### Exercise prompt
What is needed is an exact transcription of every record, minus the pictures.

───── Input data ─────

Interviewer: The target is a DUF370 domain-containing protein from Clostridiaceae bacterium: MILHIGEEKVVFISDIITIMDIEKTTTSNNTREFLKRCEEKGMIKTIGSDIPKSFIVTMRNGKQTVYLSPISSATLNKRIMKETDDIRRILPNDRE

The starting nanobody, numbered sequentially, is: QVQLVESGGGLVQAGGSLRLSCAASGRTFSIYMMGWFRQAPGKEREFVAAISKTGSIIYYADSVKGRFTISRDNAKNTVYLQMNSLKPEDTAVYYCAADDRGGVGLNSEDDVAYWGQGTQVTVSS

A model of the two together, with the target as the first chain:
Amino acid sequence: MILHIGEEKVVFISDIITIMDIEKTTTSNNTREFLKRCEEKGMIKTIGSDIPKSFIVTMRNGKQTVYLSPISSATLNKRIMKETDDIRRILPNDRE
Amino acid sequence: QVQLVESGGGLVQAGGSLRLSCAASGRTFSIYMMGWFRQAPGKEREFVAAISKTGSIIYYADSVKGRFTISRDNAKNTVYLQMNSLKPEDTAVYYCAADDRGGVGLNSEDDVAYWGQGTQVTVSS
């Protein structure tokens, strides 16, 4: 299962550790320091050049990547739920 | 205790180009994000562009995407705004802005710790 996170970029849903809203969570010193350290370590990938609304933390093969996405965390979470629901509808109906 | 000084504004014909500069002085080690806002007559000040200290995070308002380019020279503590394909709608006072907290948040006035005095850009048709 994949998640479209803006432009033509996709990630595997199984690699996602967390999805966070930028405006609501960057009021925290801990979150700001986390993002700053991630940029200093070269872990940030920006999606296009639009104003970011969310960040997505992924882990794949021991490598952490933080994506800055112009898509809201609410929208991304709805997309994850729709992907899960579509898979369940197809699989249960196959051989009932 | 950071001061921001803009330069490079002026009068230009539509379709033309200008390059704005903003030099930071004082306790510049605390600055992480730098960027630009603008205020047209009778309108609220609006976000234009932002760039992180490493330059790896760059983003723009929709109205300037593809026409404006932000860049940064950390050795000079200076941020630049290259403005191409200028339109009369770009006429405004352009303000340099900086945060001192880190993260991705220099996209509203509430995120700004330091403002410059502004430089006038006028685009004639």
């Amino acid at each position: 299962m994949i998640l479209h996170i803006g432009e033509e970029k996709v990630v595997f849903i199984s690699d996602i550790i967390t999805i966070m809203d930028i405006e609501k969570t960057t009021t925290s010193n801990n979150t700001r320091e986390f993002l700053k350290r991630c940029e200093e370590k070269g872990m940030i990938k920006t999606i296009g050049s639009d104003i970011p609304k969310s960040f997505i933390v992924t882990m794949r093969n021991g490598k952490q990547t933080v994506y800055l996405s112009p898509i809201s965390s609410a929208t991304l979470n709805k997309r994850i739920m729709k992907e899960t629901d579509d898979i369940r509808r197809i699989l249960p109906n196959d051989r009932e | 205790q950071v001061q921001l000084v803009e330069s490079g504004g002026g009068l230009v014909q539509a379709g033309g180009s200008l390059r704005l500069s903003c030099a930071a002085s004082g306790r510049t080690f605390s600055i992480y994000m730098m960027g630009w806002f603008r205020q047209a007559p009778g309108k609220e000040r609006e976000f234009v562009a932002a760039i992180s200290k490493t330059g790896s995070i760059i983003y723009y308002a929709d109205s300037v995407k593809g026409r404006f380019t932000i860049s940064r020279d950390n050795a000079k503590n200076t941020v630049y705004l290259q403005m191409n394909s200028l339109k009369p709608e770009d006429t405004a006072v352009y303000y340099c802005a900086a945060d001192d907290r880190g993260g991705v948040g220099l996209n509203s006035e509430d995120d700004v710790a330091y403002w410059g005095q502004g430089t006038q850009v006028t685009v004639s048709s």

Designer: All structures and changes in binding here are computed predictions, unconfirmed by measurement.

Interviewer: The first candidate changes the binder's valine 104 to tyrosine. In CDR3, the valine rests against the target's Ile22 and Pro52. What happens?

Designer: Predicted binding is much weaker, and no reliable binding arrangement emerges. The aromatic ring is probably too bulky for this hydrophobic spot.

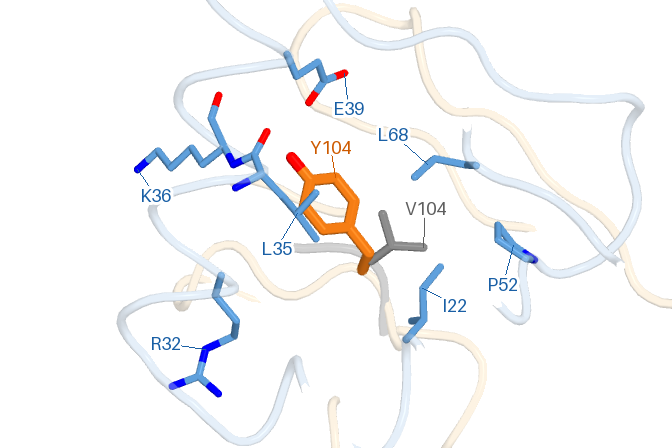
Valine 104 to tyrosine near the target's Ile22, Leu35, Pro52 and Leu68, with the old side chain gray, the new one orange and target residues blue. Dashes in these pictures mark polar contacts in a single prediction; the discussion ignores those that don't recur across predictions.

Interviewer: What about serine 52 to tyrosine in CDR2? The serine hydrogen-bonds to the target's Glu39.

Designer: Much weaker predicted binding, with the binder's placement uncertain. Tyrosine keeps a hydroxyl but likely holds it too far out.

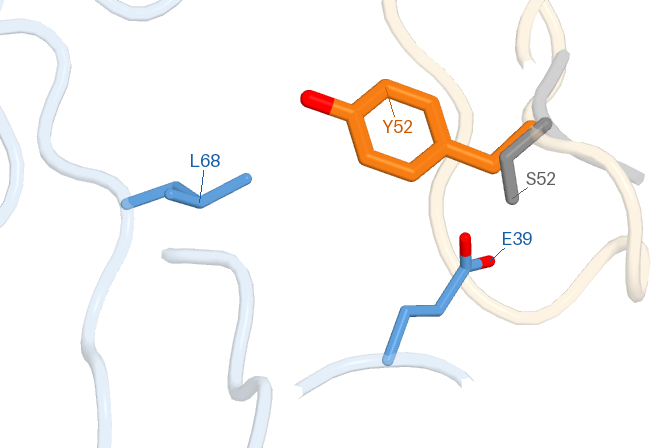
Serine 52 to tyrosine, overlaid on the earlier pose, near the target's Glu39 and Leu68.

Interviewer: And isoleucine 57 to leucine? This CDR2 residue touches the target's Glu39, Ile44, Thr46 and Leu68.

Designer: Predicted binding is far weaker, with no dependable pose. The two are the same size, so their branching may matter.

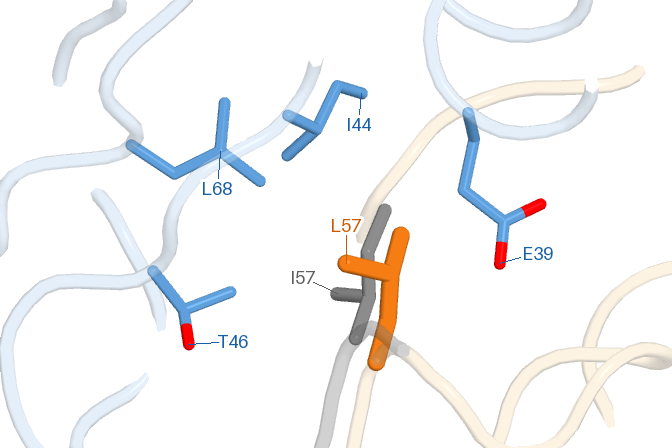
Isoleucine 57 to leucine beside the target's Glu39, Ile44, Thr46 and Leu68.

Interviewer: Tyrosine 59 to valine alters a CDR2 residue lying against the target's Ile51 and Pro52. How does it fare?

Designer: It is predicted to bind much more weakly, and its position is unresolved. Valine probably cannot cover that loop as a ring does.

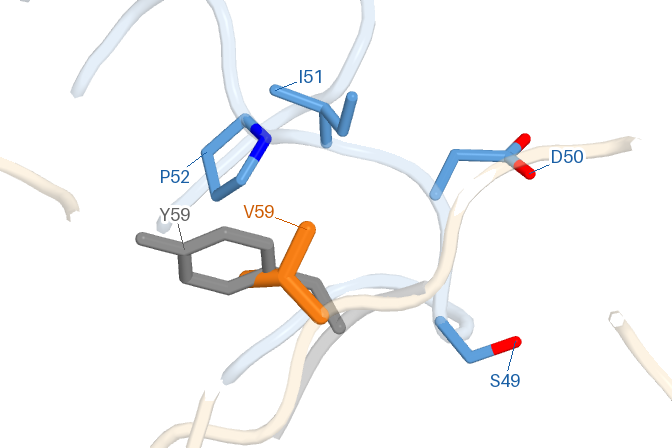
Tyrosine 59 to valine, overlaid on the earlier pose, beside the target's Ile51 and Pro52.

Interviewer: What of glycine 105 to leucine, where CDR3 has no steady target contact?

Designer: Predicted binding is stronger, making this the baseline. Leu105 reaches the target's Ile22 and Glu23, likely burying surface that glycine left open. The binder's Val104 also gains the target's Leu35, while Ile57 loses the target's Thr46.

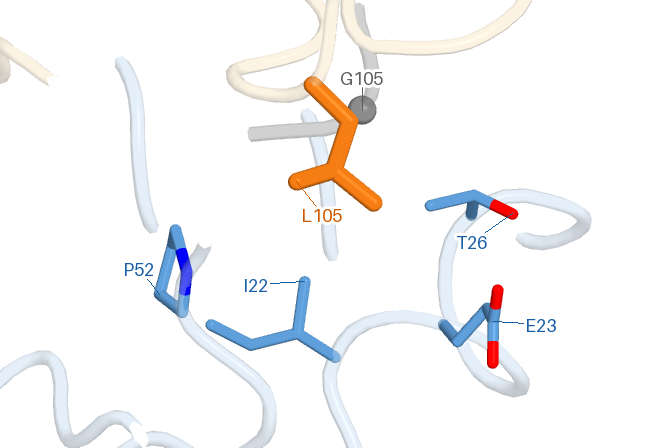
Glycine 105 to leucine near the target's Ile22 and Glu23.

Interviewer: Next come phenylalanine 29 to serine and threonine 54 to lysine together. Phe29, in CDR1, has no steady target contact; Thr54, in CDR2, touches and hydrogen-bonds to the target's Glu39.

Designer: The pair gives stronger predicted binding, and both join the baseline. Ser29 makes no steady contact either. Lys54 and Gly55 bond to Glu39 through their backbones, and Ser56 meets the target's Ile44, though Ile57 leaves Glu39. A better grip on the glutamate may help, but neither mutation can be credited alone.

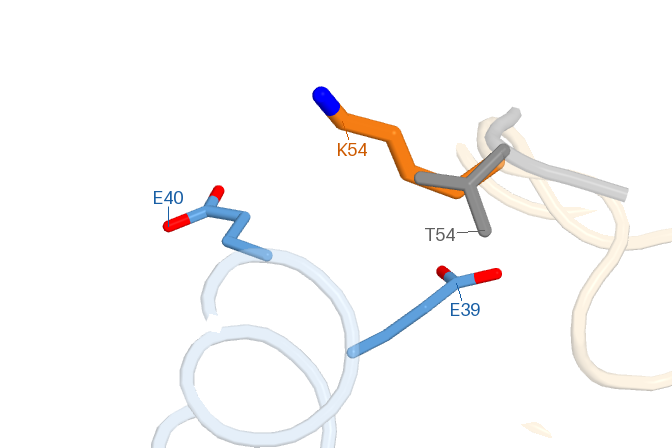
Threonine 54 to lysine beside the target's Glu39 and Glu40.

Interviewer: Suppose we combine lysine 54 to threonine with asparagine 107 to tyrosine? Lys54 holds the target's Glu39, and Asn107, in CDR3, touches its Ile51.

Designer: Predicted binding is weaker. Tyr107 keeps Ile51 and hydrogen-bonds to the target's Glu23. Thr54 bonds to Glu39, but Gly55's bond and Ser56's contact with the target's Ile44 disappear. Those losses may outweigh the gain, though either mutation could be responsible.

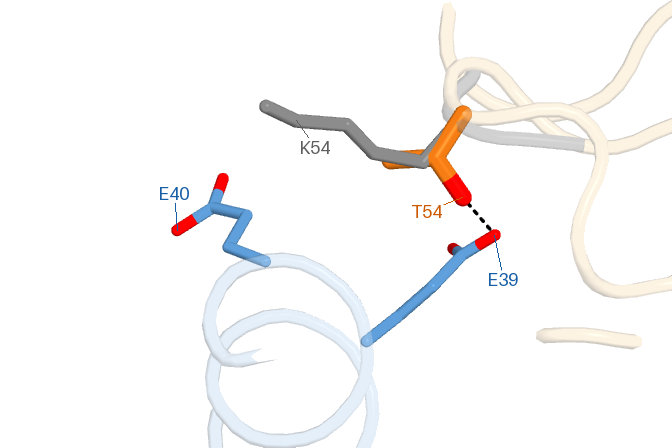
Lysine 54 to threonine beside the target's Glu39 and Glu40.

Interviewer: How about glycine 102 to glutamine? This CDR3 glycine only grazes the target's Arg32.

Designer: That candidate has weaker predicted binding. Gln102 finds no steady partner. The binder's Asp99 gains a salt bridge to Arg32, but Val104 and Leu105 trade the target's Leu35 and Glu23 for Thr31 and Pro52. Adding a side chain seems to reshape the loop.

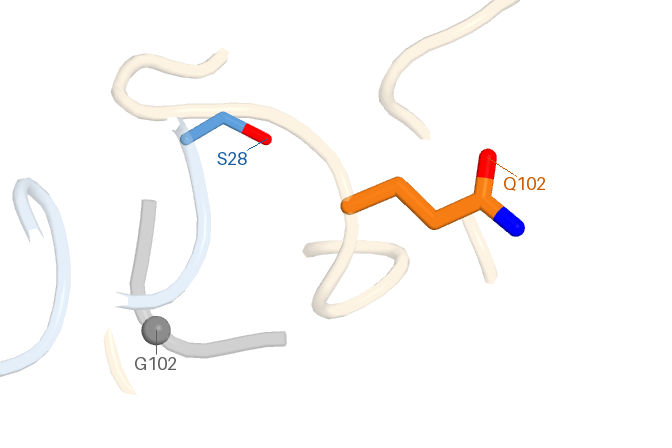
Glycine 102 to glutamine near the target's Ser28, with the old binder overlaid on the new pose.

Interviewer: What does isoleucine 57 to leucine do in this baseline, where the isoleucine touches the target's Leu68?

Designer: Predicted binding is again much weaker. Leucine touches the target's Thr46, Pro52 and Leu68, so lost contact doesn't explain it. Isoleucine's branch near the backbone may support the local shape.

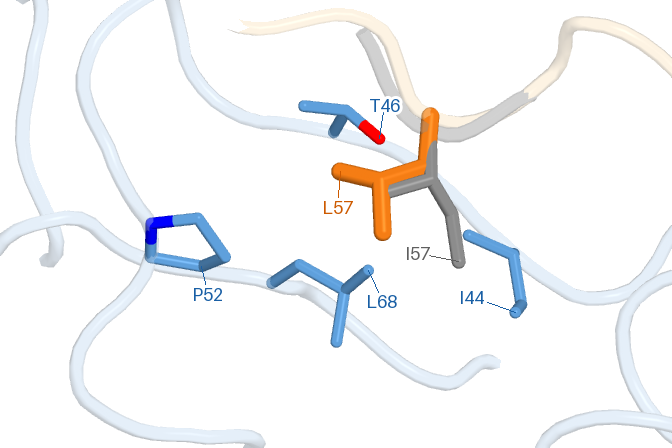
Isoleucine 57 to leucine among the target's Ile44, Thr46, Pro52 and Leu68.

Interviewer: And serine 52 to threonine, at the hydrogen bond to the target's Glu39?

─────

### Result of the task
Interviewer: The target is a DUF370 domain-containing protein from Clostridiaceae bacterium: MILHIGEEKVVFISDIITIMDIEKTTTSNNTREFLKRCEEKGMIKTIGSDIPKSFIVTMRNGKQTVYLSPISSATLNKRIMKETDDIRRILPNDRE

The starting nanobody, numbered sequentially, is: QVQLVESGGGLVQAGGSLRLSCAASGRTFSIYMMGWFRQAPGKEREFVAAISKTGSIIYYADSVKGRFTISRDNAKNTVYLQMNSLKPEDTAVYYCAADDRGGVGLNSEDDVAYWGQGTQVTVSS

A model of the two together, with the target as the first chain:
Amino acid sequence: MILHIGEEKVVFISDIITIMDIEKTTTSNNTREFLKRCEEKGMIKTIGSDIPKSFIVTMRNGKQTVYLSPISSATLNKRIMKETDDIRRILPNDRE
Amino acid sequence: QVQLVESGGGLVQAGGSLRLSCAASGRTFSIYMMGWFRQAPGKEREFVAAISKTGSIIYYADSVKGRFTISRDNAKNTVYLQMNSLKPEDTAVYYCAADDRGGVGLNSEDDVAYWGQGTQVTVSS
């Protein structure tokens, strides 16, 4: 299962550790320091050049990547739920 | 205790180009994000562009995407705004802005710790 996170970029849903809203969570010193350290370590990938609304933390093969996405965390979470629901509808109906 | 000084504004014909500069002085080690806002007559000040200290995070308002380019020279503590394909709608006072907290948040006035005095850009048709 994949998640479209803006432009033509996709990630595997199984690699996602967390999805966070930028405006609501960057009021925290801990979150700001986390993002700053991630940029200093070269872990940030920006999606296009639009104003970011969310960040997505992924882990794949021991490598952490933080994506800055112009898509809201609410929208991304709805997309994850729709992907899960579509898979369940197809699989249960196959051989009932 | 950071001061921001803009330069490079002026009068230009539509379709033309200008390059704005903003030099930071004082306790510049605390600055992480730098960027630009603008205020047209009778309108609220609006976000234009932002760039992180490493330059790896760059983003723009929709109205300037593809026409404006932000860049940064950390050795000079200076941020630049290259403005191409200028339109009369770009006429405004352009303000340099900086945060001192880190993260991705220099996209509203509430995120700004330091403002410059502004430089006038006028685009004639």
């Amino acid at each position: 299962m994949i998640l479209h996170i803006g432009e033509e970029k996709v990630v595997f849903i199984s690699d996602i550790i967390t999805i966070m809203d930028i405006e609501k969570t960057t009021t925290s010193n801990n979150t700001r320091e986390f993002l700053k350290r991630c940029e200093e370590k070269g872990m940030i990938k920006t999606i296009g050049s639009d104003i970011p609304k969310s960040f997505i933390v992924t882990m794949r093969n021991g490598k952490q990547t933080v994506y800055l996405s112009p898509i809201s965390s609410a929208t991304l979470n709805k997309r994850i739920m729709k992907e899960t629901d579509d898979i369940r509808r197809i699989l249960p109906n196959d051989r009932e | 205790q950071v001061q921001l000084v803009e330069s490079g504004g002026g009068l230009v014909q539509a379709g033309g180009s200008l390059r704005l500069s903003c030099a930071a002085s004082g306790r510049t080690f605390s600055i992480y994000m730098m960027g630009w806002f603008r205020q047209a007559p009778g309108k609220e000040r609006e976000f234009v562009a932002a760039i992180s200290k490493t330059g790896s995070i760059i983003y723009y308002a929709d109205s300037v995407k593809g026409r404006f380019t932000i860049s940064r020279d950390n050795a000079k503590n200076t941020v630049y705004l290259q403005m191409n394909s200028l339109k009369p709608e770009d006429t405004a006072v352009y303000y340099c802005a900086a945060d001192d907290r880190g993260g991705v948040g220099l996209n509203s006035e509430d995120d700004v710790a330091y403002w410059g005095q502004g430089t006038q850009v006028t685009v004639s048709s």

Designer: All structures and changes in binding here are computed predictions, unconfirmed by measurement.

Interviewer: The first candidate changes the binder's valine 104 to tyrosine. In CDR3, the valine rests against the target's Ile22 and Pro52. What happens?

Designer: Predicted binding is much weaker, and no reliable binding arrangement emerges. The aromatic ring is probably too bulky for this hydrophobic spot.

Valine 104 to tyrosine near the target's Ile22, Leu35, Pro52 and Leu68, with the old side chain gray, the new one orange and target residues blue. Dashes in these pictures mark polar contacts in a single prediction; the discussion ignores those that don't recur across predictions.

Interviewer: What about serine 52 to tyrosine in CDR2? The serine hydrogen-bonds to the target's Glu39.

Designer: Much weaker predicted binding, with the binder's placement uncertain. Tyrosine keeps a hydroxyl but likely holds it too far out.

Serine 52 to tyrosine, overlaid on the earlier pose, near the target's Glu39 and Leu68.

Interviewer: And isoleucine 57 to leucine? This CDR2 residue touches the target's Glu39, Ile44, Thr46 and Leu68.

Designer: Predicted binding is far weaker, with no dependable pose. The two are the same size, so their branching may matter.

Isoleucine 57 to leucine beside the target's Glu39, Ile44, Thr46 and Leu68.

Interviewer: Tyrosine 59 to valine alters a CDR2 residue lying against the target's Ile51 and Pro52. How does it fare?

Designer: It is predicted to bind much more weakly, and its position is unresolved. Valine probably cannot cover that loop as a ring does.

Tyrosine 59 to valine, overlaid on the earlier pose, beside the target's Ile51 and Pro52.

Interviewer: What of glycine 105 to leucine, where CDR3 has no steady target contact?

Designer: Predicted binding is stronger, making this the baseline. Leu105 reaches the target's Ile22 and Glu23, likely burying surface that glycine left open. The binder's Val104 also gains the target's Leu35, while Ile57 loses the target's Thr46.

Glycine 105 to leucine near the target's Ile22 and Glu23.

Interviewer: Next come phenylalanine 29 to serine and threonine 54 to lysine together. Phe29, in CDR1, has no steady target contact; Thr54, in CDR2, touches and hydrogen-bonds to the target's Glu39.

Designer: The pair gives stronger predicted binding, and both join the baseline. Ser29 makes no steady contact either. Lys54 and Gly55 bond to Glu39 through their backbones, and Ser56 meets the target's Ile44, though Ile57 leaves Glu39. A better grip on the glutamate may help, but neither mutation can be credited alone.

Threonine 54 to lysine beside the target's Glu39 and Glu40.

Interviewer: Suppose we combine lysine 54 to threonine with asparagine 107 to tyrosine? Lys54 holds the target's Glu39, and Asn107, in CDR3, touches its Ile51.

Designer: Predicted binding is weaker. Tyr107 keeps Ile51 and hydrogen-bonds to the target's Glu23. Thr54 bonds to Glu39, but Gly55's bond and Ser56's contact with the target's Ile44 disappear. Those losses may outweigh the gain, though either mutation could be responsible.

Lysine 54 to threonine beside the target's Glu39 and Glu40.

Interviewer: How about glycine 102 to glutamine? This CDR3 glycine only grazes the target's Arg32.

Designer: That candidate has weaker predicted binding. Gln102 finds no steady partner. The binder's Asp99 gains a salt bridge to Arg32, but Val104 and Leu105 trade the target's Leu35 and Glu23 for Thr31 and Pro52. Adding a side chain seems to reshape the loop.

Glycine 102 to glutamine near the target's Ser28, with the old binder overlaid on the new pose.

Interviewer: What does isoleucine 57 to leucine do in this baseline, where the isoleucine touches the target's Leu68?

Designer: Predicted binding is again much weaker. Leucine touches the target's Thr46, Pro52 and Leu68, so lost contact doesn't explain it. Isoleucine's branch near the backbone may support the local shape.

Isoleucine 57 to leucine among the target's Ile44, Thr46, Pro52 and Leu68.

Interviewer: And serine 52 to threonine, at the hydrogen bond to the target's Glu39?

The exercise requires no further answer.